If convention is so important to human language and linguistic behaviour, why does language change? If everyone is following the conventions of the language, how do languages change and what causes this change? For this to happen, someone must break a convention and this innovation must then undergo propagation, which means that the change spreads through the linguistic community and becomes established as a new convention. As we saw above, the conventions of Old English and Modern English are radically different, yet these are two varieties of the same language, separated by time but connected by the process of continuous replication (section 4.3.3).
According to Croft, the explanation lies in the fact that ‘there cannot be a word or phrase to describe every experience that people wish to communicate’ (Croft 2000: 103). In other words, language use has to be partly non-conventional if it is to express all human experience, yet it is also partly conventional in that novel uses rely upon existing aspects of language. One area in which human experience frequently outstrips the conventions of language, and thereby necessitates innovation, is the domain of technological advances. The telephone, the computer, the car and the camcorder are all inventions that have emerged relatively recently. Their emergence has necessitated the coining of new words.

Consider the word camcorder. This describes a hand-held camera that records moving pictures. The new word camcorder made use of existing conventional forms camera and recorder, and blended them to create camcorder. This is called a formal blend. Blending is a productive word formation process in which elements from two existing words are merged to provide a new word, as in the standard textbook example of smog from smoke and fog. Blending relies partly on convention (using existing words), but is also partly innovative, creating a new word.

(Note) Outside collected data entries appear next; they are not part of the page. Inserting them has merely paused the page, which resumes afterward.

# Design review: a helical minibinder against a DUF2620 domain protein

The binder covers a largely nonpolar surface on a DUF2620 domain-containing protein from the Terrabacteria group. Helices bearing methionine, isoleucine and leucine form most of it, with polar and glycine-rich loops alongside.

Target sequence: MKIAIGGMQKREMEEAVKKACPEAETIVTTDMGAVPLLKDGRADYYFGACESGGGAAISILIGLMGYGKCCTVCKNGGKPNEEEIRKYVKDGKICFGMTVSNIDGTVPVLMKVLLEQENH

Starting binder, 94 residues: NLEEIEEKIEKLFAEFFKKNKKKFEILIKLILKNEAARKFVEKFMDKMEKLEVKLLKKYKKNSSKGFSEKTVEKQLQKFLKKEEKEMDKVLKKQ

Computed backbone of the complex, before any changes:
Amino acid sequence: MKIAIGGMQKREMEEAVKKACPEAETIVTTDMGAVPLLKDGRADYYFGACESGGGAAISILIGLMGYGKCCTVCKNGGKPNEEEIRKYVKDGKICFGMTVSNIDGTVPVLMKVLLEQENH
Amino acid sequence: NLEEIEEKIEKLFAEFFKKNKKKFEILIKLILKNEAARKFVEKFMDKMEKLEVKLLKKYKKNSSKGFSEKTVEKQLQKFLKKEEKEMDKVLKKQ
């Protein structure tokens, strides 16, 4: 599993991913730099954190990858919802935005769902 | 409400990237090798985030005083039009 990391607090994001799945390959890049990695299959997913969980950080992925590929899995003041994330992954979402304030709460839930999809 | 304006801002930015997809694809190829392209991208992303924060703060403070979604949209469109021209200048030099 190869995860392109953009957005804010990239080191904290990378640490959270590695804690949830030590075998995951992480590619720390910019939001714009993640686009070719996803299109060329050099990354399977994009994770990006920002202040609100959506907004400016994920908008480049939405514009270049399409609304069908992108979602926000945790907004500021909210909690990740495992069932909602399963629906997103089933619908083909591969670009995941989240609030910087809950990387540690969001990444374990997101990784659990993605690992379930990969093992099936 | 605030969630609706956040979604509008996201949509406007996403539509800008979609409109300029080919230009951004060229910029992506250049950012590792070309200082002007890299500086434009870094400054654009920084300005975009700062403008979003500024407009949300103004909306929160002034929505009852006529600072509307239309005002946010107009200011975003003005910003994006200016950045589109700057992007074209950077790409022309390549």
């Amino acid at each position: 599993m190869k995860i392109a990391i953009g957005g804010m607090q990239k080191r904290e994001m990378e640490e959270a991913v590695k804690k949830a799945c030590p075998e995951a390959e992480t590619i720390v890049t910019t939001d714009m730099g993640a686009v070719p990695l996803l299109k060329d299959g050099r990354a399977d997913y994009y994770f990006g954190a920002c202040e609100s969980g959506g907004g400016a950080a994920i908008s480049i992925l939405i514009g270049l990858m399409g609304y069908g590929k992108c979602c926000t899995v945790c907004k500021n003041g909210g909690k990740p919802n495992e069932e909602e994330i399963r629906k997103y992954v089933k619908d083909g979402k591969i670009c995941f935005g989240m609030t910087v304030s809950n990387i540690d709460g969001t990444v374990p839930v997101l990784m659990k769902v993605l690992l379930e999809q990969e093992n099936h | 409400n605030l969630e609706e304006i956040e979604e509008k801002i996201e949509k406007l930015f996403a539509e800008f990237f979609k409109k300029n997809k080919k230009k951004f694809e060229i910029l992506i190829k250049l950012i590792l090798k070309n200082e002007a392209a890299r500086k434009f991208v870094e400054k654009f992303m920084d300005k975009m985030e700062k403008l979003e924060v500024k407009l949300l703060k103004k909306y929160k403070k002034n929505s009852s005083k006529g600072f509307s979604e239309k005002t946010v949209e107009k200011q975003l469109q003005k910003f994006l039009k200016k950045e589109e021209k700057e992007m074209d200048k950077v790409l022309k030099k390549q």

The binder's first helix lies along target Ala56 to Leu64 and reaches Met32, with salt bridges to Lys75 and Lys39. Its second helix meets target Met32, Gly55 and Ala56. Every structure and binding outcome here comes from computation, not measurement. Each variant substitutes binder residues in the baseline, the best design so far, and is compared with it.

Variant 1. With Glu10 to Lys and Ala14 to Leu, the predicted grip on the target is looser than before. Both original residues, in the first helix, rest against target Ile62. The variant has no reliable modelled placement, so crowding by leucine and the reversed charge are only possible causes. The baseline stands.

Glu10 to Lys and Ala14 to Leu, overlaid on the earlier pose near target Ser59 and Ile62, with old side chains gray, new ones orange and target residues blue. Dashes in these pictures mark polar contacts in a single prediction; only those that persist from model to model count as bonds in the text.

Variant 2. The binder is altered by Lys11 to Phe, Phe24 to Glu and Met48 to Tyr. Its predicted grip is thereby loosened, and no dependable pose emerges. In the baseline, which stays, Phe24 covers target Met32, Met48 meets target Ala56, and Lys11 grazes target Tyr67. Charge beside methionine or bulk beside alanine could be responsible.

By assuming the two processes of innovation and propagation, Croft’s approach explicitly acknowledges that language change is both a synchronic and a diachronic phenomenon. A synchronic view of language examines the properties of language at a specific discrete point in time: innovation occurs at a specific point in time. A diachronic view of language considers its properties over a period of time: propagation occurs over a period of time, in that an innovation sometimes requires centuries to become fully conventionalised. Figure 4.6 illustrates the structure of language change. A (set of) convention(s) is changed when the convention is first broken: this is innovation. If this innovation is propagated throughout a linguistic community, it can become established as a convention, and this changes the language. The diagram in Figure 4.7 captures the view that language change involves synchronic and diachronic dimensions (in contrast to some theories of language change, which only consider propagation as language change).